The person in charge was either not present or not performing supervisory duties. That single violation, inspectors and CDC data both note, correlates with a threefold increase in critical violations at a given facility. On June 23 at Islands Pancake House, the data bore that out.

What These Violations Mean

The combination of violations documented June 23 is particularly dangerous because each one amplifies the others. An employee who is sick, who is not being supervised, who is not washing hands correctly, who is preparing food on unsanitized surfaces, is not one problem. That is a transmission chain.

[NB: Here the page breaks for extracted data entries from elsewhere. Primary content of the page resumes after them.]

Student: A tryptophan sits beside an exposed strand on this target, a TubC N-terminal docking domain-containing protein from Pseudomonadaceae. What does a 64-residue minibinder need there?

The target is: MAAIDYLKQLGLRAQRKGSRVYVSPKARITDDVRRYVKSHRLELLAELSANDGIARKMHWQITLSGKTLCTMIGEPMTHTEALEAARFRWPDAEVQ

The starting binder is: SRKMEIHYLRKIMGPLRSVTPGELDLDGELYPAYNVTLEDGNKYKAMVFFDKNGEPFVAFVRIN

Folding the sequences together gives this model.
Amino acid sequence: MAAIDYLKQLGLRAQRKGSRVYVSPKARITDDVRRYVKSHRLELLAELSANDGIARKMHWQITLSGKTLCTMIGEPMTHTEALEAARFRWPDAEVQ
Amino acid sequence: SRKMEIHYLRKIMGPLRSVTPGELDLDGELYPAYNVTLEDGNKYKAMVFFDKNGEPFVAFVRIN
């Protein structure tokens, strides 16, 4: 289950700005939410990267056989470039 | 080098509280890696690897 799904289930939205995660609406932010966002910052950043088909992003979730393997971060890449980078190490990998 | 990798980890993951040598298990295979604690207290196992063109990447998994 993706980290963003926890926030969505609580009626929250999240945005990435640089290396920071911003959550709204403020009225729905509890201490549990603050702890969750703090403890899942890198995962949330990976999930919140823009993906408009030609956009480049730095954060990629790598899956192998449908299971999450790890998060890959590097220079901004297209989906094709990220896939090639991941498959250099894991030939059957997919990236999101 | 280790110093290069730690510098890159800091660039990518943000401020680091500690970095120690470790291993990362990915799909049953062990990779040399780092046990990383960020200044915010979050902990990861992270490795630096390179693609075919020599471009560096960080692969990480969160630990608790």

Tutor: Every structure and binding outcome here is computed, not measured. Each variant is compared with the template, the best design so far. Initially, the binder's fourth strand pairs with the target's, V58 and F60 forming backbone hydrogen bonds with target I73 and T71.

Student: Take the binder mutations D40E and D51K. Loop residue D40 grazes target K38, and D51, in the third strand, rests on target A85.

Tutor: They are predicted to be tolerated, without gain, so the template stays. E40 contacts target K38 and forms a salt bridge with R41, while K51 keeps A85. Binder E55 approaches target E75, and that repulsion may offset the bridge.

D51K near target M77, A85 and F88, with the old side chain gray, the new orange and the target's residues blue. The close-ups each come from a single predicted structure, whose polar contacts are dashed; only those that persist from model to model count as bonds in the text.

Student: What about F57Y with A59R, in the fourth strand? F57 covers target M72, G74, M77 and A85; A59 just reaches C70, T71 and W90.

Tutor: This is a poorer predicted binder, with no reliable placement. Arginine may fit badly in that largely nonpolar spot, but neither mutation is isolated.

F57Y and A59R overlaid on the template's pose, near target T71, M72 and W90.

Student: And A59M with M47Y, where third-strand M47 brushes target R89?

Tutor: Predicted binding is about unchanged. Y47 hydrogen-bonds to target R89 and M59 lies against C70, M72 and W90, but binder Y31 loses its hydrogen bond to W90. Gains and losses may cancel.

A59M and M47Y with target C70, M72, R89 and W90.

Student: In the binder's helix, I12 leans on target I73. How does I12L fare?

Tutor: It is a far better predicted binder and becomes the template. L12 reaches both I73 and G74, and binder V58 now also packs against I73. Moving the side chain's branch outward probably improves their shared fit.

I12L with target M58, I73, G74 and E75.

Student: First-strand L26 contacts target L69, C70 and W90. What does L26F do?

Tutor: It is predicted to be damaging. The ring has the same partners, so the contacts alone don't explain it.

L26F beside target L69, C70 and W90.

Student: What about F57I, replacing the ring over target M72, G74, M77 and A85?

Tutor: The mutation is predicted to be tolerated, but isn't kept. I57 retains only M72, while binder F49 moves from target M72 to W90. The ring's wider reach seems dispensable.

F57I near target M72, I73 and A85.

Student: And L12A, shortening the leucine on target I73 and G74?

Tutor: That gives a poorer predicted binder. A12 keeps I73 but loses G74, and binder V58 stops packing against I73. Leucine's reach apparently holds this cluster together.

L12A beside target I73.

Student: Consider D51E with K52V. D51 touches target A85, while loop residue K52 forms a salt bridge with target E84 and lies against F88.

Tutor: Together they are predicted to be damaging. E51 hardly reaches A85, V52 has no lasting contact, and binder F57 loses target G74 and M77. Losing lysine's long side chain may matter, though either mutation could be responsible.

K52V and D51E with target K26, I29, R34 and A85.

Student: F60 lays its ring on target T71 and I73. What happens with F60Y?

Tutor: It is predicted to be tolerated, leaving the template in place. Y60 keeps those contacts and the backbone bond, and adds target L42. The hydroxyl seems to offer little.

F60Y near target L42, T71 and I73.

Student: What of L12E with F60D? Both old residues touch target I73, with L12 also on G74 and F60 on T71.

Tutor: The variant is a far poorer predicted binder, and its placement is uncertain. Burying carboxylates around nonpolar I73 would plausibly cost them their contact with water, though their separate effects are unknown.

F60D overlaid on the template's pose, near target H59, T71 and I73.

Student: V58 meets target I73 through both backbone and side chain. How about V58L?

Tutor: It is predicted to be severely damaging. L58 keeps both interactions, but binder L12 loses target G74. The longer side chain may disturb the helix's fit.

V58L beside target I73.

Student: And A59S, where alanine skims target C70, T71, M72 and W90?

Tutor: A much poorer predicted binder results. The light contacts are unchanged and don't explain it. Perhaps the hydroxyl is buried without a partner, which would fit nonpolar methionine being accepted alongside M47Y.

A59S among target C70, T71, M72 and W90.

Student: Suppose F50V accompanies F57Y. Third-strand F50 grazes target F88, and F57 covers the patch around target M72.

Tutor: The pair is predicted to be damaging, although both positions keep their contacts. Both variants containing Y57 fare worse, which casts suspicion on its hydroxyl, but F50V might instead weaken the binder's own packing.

Food flagged as being in poor condition, mislabeled, or adulterated adds a second category of risk. Spoiled or mislabeled food can trigger allergic reactions or foodborne illness independent of any employee behavior. Customers ordering from a menu that includes raw or undercooked items, such as eggs prepared to order or burgers cooked below full temperature, had no consumer advisory to warn them, which means they could not make an informed choice about their own risk.

The intermediate violations reinforce the picture. Multi-use utensils that are not properly cleaned develop bacterial biofilms within 24 hours, films that standard cleaning does not remove. Cold holding equipment documented as inadequate cannot keep food out of the temperature range where bacterial growth accelerates. And single-use items that are being reused introduce contamination from prior contact.

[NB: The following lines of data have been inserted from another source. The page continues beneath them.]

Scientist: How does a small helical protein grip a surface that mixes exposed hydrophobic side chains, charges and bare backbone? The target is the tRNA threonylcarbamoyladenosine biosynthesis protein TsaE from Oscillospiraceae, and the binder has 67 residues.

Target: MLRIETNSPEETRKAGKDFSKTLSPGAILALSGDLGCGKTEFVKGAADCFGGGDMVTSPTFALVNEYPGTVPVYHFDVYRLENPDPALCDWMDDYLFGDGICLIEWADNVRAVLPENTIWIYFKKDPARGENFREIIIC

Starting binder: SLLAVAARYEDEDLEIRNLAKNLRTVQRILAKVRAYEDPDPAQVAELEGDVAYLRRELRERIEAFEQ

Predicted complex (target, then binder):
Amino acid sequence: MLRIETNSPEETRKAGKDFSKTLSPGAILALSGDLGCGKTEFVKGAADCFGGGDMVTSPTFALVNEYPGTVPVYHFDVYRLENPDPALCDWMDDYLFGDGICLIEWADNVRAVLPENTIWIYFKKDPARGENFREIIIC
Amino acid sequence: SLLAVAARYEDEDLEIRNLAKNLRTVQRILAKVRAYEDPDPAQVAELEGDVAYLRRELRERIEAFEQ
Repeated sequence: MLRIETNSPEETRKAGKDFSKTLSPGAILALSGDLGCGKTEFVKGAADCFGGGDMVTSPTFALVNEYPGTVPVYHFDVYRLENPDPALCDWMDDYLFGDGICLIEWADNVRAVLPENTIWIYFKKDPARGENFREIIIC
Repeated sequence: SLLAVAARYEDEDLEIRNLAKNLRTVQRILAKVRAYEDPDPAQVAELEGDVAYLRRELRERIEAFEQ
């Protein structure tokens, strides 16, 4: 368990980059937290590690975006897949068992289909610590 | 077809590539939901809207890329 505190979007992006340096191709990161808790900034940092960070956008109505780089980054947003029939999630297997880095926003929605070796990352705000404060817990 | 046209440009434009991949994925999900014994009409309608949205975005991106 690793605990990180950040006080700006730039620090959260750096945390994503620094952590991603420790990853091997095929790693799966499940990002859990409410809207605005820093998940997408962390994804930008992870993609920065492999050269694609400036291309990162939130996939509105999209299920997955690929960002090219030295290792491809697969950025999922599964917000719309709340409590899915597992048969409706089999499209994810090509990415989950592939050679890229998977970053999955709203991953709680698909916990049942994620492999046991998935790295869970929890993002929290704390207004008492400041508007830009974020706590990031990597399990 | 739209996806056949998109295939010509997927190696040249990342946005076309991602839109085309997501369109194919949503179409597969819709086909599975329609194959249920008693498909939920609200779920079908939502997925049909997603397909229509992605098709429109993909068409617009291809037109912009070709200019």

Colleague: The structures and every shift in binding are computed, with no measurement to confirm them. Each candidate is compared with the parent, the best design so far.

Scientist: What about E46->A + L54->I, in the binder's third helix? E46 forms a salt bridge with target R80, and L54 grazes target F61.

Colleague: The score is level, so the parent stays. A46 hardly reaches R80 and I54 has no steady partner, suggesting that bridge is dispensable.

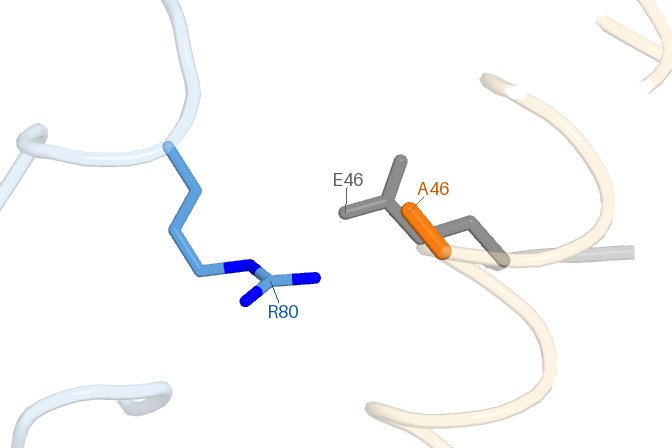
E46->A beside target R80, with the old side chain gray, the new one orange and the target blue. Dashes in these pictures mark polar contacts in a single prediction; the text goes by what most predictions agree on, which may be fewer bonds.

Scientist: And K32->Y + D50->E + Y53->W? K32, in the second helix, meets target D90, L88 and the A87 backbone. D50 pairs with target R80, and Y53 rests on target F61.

Inadequate toilet facilities round out the list. When restroom conditions discourage employees from using facilities properly, handwashing frequency drops. That connects directly back to the handwashing technique violation documented in the same inspection.

The Longer Record

June 23 was not an anomaly. State records show Islands Pancake House has been inspected 31 times and has accumulated 464 total violations across that history.

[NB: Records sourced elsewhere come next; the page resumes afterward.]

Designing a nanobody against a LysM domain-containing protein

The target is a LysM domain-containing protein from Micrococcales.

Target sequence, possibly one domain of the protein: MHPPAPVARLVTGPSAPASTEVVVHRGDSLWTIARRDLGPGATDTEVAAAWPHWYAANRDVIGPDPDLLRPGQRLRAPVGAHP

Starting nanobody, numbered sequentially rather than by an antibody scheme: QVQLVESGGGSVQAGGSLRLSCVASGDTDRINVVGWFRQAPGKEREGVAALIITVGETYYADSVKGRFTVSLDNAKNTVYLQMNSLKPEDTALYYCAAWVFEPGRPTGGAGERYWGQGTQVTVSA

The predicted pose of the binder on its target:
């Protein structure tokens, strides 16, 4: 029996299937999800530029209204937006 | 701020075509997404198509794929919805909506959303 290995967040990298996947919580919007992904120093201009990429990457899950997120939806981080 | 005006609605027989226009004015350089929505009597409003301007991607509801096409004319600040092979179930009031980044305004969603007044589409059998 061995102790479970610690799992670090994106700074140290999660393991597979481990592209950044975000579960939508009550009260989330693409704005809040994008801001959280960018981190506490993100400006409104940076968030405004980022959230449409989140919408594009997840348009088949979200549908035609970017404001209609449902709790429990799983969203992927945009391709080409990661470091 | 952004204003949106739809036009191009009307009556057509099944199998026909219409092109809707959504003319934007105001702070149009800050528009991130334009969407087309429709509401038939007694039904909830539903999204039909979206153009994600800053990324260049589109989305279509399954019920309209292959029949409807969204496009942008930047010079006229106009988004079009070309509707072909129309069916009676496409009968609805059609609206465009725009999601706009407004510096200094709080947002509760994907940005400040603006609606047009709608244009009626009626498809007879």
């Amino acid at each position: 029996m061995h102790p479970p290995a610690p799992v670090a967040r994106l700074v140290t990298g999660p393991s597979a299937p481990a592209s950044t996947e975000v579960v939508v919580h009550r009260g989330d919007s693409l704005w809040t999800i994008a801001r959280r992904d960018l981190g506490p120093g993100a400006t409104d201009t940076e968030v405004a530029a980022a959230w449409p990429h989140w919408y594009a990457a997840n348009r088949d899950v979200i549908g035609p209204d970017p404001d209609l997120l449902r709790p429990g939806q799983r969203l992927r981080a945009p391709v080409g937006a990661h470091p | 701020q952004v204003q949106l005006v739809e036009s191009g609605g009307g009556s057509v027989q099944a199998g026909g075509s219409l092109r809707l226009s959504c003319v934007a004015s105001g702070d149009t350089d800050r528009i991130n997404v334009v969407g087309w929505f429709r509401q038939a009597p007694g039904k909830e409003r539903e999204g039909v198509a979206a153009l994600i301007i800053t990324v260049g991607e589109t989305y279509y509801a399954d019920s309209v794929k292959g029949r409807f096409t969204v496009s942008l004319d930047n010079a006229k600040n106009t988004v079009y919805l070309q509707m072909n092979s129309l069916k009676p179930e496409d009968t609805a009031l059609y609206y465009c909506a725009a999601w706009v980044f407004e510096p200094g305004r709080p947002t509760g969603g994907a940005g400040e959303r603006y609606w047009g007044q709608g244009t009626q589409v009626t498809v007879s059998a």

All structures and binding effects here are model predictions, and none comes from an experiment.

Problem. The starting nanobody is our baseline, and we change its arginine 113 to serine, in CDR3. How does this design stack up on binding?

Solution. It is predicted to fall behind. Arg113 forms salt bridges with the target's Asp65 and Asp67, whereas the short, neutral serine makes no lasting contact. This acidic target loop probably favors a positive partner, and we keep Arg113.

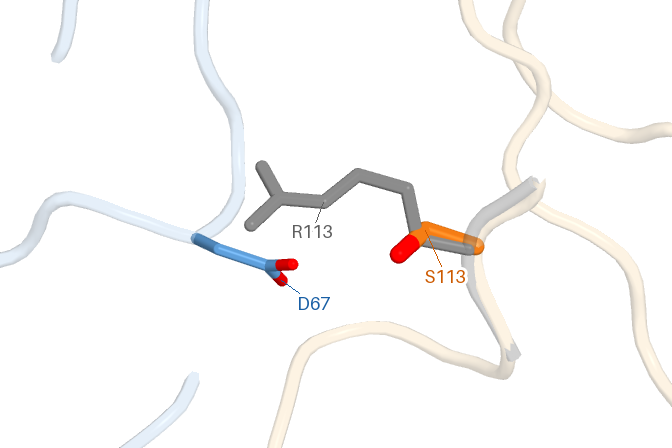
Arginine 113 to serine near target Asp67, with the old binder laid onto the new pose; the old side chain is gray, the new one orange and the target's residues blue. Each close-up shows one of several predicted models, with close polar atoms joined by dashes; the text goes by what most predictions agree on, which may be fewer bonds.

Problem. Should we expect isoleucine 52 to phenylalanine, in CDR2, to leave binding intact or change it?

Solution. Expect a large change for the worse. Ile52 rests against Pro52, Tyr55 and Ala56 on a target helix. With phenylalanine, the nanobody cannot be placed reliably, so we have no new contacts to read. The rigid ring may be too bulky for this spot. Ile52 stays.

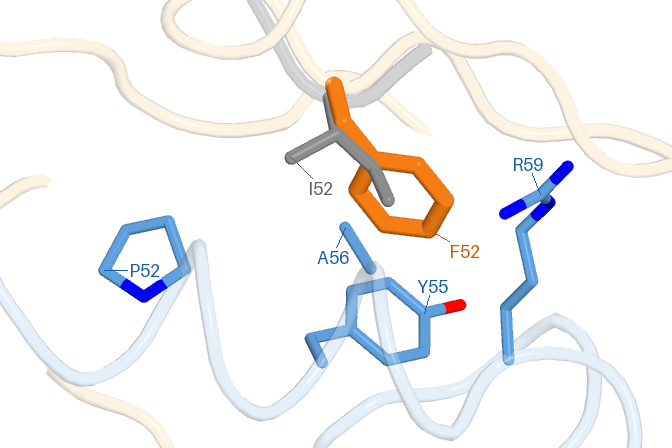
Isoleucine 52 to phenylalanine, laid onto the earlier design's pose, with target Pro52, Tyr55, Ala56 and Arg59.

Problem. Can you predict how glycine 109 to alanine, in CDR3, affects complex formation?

The eight most recent inspections before June 23 tell a consistent story. On February 12, 2026, inspectors found four high-severity violations. On May 13, 2025, they found nine high-severity and three intermediate violations. On February 28, 2024, they found ten high-severity and three intermediate violations. On March 18, 2025, they found six high-severity and seven intermediate violations.

The facility has never been emergency-closed. Not once across 31 inspections and 464 violations.

The two inspections in late August 2025, one on the 26th and a follow-up on the 27th, show the pattern that recurs throughout this record. The August 26 visit produced five high-severity violations. The August 27 follow-up dropped to one high-severity violation, suggesting the facility can correct problems when pressed. Then the May 2025 inspection arrived with nine high-severity violations, and the cycle continued.

The October 2024 inspection produced five high-severity and four intermediate violations. The March 2024 inspection produced four high-severity and two intermediate violations. There is no inspection in the recent record that came back clean.

Open for Business

State inspectors have discretion in ordering emergency closures. The threshold is an "imminent threat to public health," a standard that includes active pest infestations, sewage backups, and certain combinations of violations. Six high-severity violations, including employees not reporting illness and unsanitized food contact surfaces, did not meet that threshold on June 23.

Islands Pancake House served customers that day. It has served customers through 31 inspections and 464 violations without a single emergency closure order.

The June 23 inspection record is on file with the Florida Department of Business and Professional Regulation. The restaurant remained open.